People who watch an athletic contest, be it Little League or the Super Bowl, may think of themselves as just plain enjoying sports. They can cheer or boo, drink beer or soda, laugh or cry, bet or care little, and let it go at that. Anthropologists, sociologists, liturgiologists, and all the other -ists who study human behavior, however, will not let them go it alone, unobserved. Seldom, say such scholars, do people show themselves more involved with ritual than at sporting events.
The formally religious among the players or crowds may think of themselves as engaging in ritual only at Passover rites, on their hajj to Mecca, at Mass, or at their daughter's wedding. But students of the ways of mortals often see more passion, more disclosure of meanings, and more revealing teases about ultimate reality when the same folk participate in or observe sports.
Looking for ritual in sports and for sports as ritual is an attempt to learn much about both ritual and sports. Athletic doings need rules of the game, and so do we. At the moment, the rules require that we define ritual. And we find that there are more definitions of ritual than there are scholars and rites, since each onlooker may bring several inquiries to mind in various circumstances. But — and I am here listening to Evan M. Zuesse — we can understand "as 'ritual' those conscious and voluntary, repetitious and stylized symbolic bodily actions that are centered on cosmic structures and/or sacred presences."
"Conscious"? That's no problem. We're not dealing with tics and quirks but with planned and ordered behavior. Boxers are out to "kill" each other within three-minute rounds but are penalized for any punching before or after the rounds. They know what they're doing, at least until they're beaten senseless.
"Voluntary"? No problem. One chooses to be on the team and to enter the arena for contact sports, in which one is likely to feel pain and may get maimed. Ritually crashing onto the field in a row of helmeted warriors makes possible a readiness for both sacrifice and an experience of glory beyond the bounds one normally sets or gets.
"Repetitious"? Put on ritual-seeking spectacles and you will soon have trouble seeing the nonritual in sports. Children are schooled in repeated activities, whether in the game or cheering and cheerleading. Just listen to their coaches and to them.
"Stylized"? Let men pat each other's rumps in skintight trousers anywhere else as they do after a football play and you will see them stigmatized. Let them reach for the wrong part of the anatomy, and they will be put on trial. Sports legitimates some stylized gestures only.
"Symbolic"? Yes, in most contests ordinary actions point to extraordinary meanings. A National Hockey League player in Canada was once killed on the ice. The rites and ceremonies of the skating teammate acolytes were as intricate and fraught with meaning as a papal coronation or a monarch's last rites. There could be no closure otherwise.
"Bodily"? Indeed, that is what sports are all, or almost all, about. Ritual provides boundaries for bodily action and legitimates what would normally be out of bounds.
That leaves only the centering on "sacred presences" and/or "cosmic structures." One does not have to be a social scientist to see athletes as superhuman icons, sports heroes as idols, and Hall of Famers in any sport as a kind of posthumously invoked "communion of saints."
"Cosmic structures": Athletics point to ways the world is arranged.
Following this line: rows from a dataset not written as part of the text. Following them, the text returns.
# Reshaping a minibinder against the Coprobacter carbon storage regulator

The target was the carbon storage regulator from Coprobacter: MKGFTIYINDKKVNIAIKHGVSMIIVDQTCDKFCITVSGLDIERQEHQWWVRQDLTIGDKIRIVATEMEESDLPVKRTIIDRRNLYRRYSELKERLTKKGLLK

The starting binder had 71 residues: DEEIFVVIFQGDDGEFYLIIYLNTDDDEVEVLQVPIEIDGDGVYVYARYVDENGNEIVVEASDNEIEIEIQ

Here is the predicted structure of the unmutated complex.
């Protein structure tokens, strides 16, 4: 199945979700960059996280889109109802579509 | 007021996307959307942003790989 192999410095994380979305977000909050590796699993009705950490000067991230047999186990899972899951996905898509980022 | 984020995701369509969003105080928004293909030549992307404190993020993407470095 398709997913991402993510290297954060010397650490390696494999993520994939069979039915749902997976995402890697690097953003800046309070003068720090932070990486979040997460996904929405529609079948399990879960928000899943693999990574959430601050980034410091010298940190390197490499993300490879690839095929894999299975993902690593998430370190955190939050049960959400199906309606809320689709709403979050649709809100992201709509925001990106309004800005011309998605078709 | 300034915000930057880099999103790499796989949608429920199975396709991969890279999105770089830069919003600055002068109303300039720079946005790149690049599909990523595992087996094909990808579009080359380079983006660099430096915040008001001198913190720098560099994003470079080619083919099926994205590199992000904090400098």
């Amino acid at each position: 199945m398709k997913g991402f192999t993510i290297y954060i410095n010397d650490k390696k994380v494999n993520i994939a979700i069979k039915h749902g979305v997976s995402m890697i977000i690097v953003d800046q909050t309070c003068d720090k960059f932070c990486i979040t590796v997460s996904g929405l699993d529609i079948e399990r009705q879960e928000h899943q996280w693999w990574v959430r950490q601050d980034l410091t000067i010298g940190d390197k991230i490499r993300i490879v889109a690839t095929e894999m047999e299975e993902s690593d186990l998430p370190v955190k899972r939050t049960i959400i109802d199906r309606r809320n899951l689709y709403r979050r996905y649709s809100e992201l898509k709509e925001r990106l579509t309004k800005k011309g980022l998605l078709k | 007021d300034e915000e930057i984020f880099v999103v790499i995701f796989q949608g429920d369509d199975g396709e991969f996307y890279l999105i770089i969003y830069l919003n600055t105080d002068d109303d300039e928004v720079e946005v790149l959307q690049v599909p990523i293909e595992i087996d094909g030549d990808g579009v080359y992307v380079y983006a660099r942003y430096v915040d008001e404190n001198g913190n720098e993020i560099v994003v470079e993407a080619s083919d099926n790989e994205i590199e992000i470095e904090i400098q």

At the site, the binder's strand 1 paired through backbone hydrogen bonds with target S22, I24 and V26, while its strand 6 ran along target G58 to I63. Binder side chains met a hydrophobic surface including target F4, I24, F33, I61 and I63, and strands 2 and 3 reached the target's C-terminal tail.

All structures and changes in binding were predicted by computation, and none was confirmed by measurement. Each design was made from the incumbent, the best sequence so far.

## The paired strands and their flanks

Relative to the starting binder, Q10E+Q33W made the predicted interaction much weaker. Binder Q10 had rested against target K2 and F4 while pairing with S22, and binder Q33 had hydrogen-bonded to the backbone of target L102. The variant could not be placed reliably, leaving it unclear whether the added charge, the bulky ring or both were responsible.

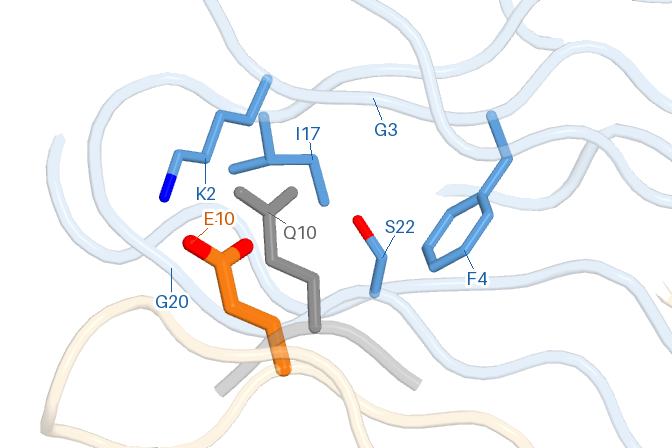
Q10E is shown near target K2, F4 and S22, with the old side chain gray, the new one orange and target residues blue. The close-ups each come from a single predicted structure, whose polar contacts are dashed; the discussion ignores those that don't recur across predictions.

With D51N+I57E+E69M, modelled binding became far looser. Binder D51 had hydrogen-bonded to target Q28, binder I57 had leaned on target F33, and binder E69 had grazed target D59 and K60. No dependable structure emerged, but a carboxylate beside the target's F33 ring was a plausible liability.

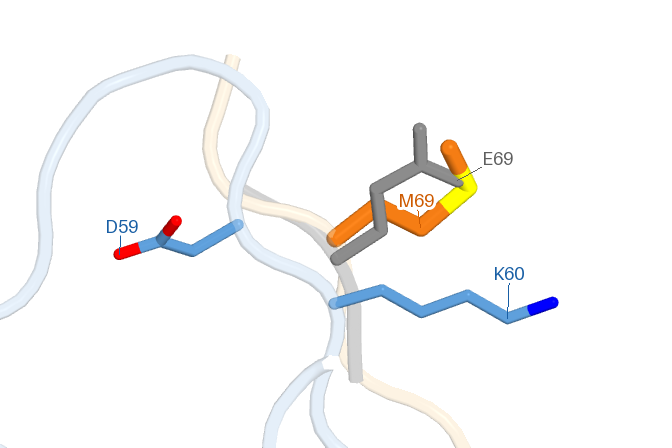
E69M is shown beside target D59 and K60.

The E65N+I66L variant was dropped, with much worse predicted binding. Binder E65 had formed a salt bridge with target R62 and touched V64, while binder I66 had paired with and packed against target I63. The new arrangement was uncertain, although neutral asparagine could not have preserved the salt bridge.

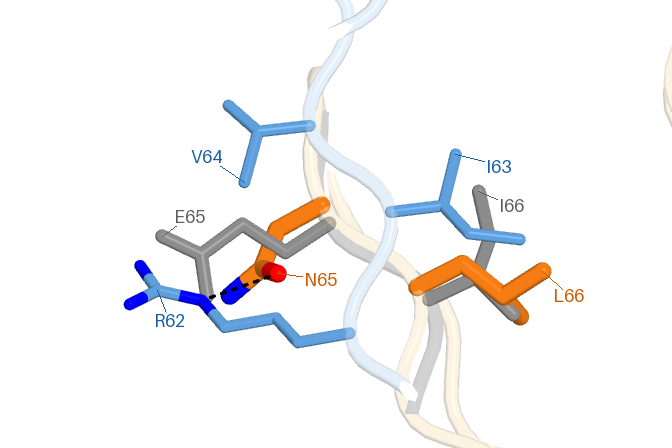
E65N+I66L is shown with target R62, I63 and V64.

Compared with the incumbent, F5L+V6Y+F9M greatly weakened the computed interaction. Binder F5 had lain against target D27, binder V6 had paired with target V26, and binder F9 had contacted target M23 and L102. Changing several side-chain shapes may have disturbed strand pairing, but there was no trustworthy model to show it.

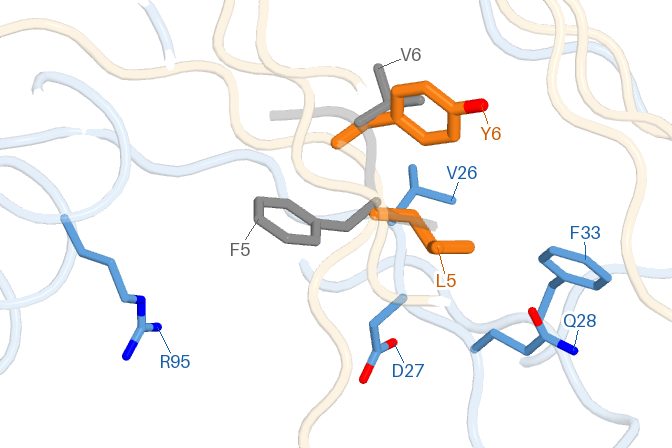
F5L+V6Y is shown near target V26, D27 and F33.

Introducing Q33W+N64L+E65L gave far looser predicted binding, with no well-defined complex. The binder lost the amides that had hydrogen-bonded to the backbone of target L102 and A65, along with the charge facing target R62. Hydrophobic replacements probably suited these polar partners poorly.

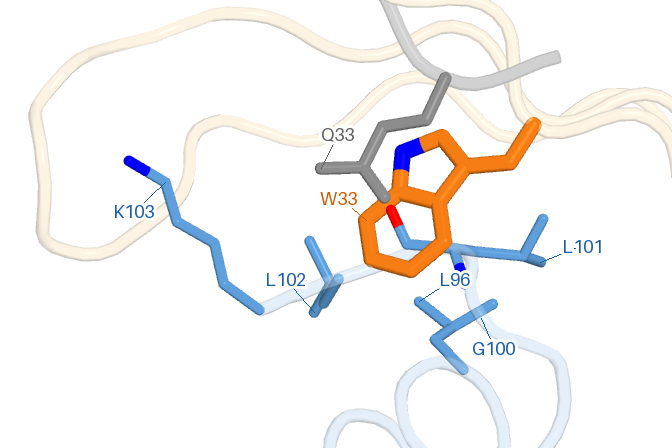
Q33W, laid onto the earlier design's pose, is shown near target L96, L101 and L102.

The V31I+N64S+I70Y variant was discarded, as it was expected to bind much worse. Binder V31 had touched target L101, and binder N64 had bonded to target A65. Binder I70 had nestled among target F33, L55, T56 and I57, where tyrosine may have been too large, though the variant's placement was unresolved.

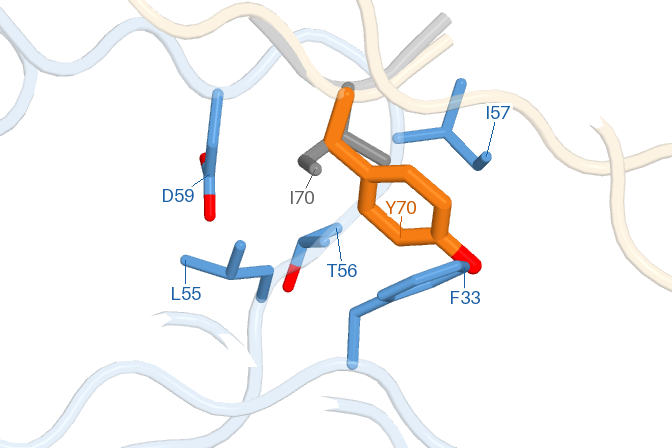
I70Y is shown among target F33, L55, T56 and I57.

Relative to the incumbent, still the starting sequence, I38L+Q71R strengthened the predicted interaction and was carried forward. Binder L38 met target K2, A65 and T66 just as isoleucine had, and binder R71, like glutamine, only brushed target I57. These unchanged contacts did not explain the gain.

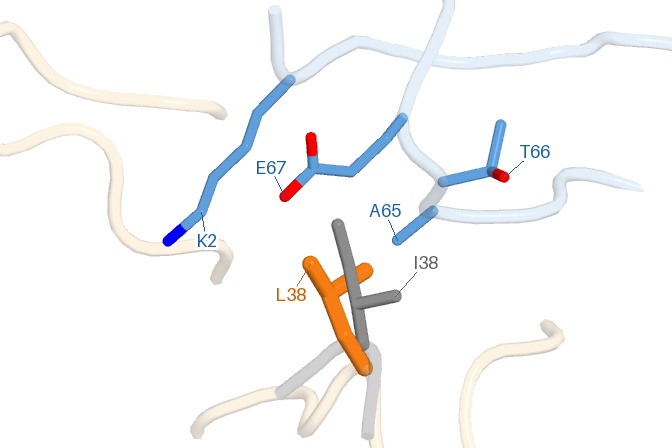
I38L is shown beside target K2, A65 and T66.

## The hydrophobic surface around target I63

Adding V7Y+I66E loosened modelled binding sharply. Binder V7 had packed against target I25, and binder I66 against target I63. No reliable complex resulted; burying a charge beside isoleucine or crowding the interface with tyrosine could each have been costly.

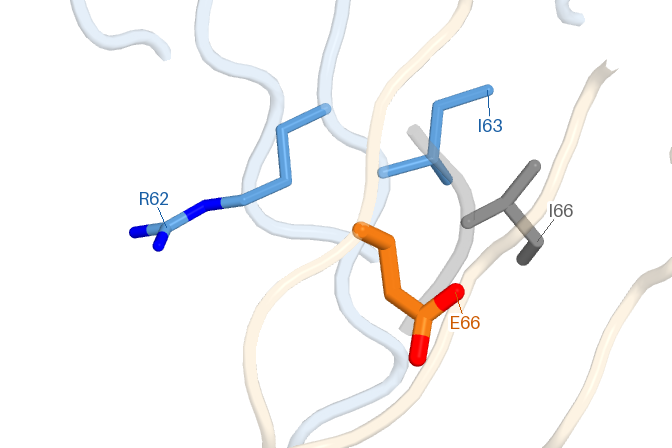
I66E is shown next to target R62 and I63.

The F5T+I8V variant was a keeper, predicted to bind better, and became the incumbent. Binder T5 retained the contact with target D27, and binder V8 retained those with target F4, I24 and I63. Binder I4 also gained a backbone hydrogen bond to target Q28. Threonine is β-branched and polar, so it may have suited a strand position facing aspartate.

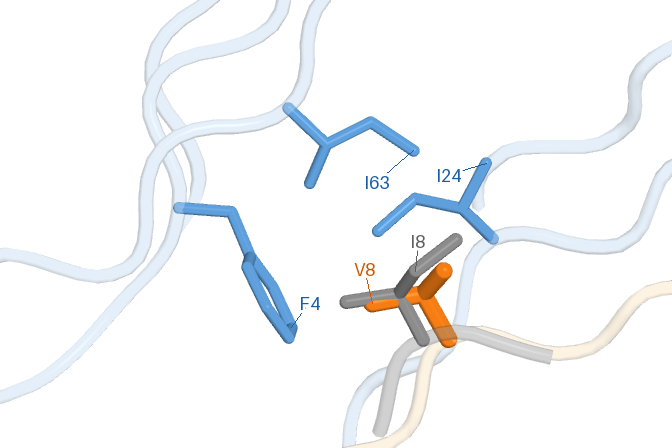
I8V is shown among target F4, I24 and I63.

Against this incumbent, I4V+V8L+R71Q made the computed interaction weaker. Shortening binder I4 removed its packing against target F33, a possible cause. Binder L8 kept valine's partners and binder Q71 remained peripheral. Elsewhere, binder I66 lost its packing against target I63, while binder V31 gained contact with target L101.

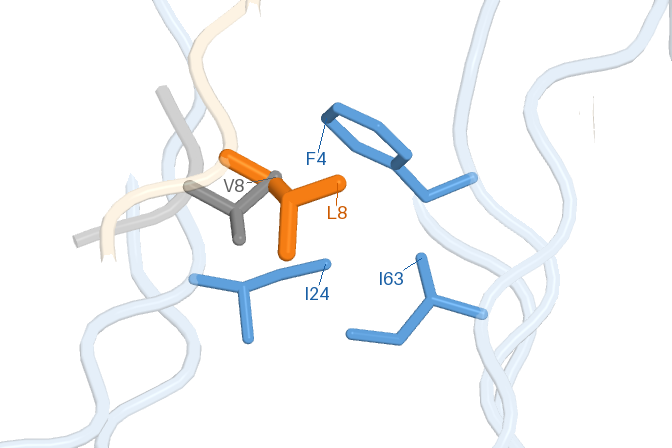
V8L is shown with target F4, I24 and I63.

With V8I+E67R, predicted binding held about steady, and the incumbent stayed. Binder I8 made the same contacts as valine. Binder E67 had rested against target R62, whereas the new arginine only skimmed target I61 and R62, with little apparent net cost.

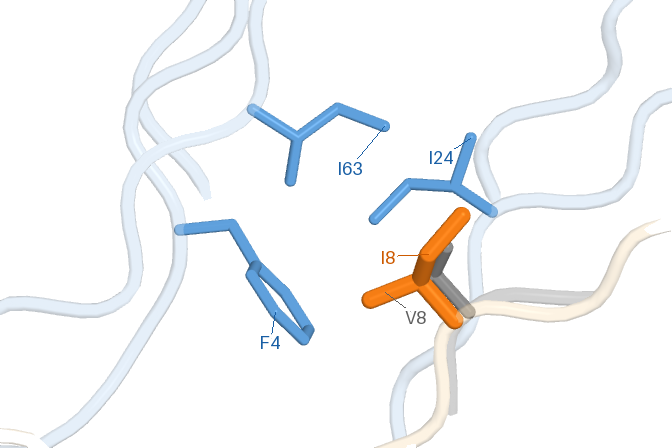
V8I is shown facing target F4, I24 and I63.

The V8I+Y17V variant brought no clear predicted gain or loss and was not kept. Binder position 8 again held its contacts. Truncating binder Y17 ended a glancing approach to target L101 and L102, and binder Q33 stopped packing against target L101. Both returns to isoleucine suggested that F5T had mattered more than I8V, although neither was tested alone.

More and more the erotic element in sports is being reexplored; we use ritual to routinize and celebrate the way sex fits into the framework of the universe. Sports involve sacrifice, of energy and limb; who sacrifices without ritual? Losers and flubbers experience shame. Ritual helps one cope with disgrace. Violence? Yes, or haven't you noticed how integral it is in its many forms, from cerebral in the warfare called chess to physical in contact, now called collision, sports?
When one consults the 16-volume Encyclopedia of Religion, sports and athletics will turn up marginally. It seems a bit cute and precious to say that sports are religion. But bring up ritual, the cosmos, and the sacred — all of them at the edge of religion or standing behind it — and sports will receive privileged attention. Or, at least, they should.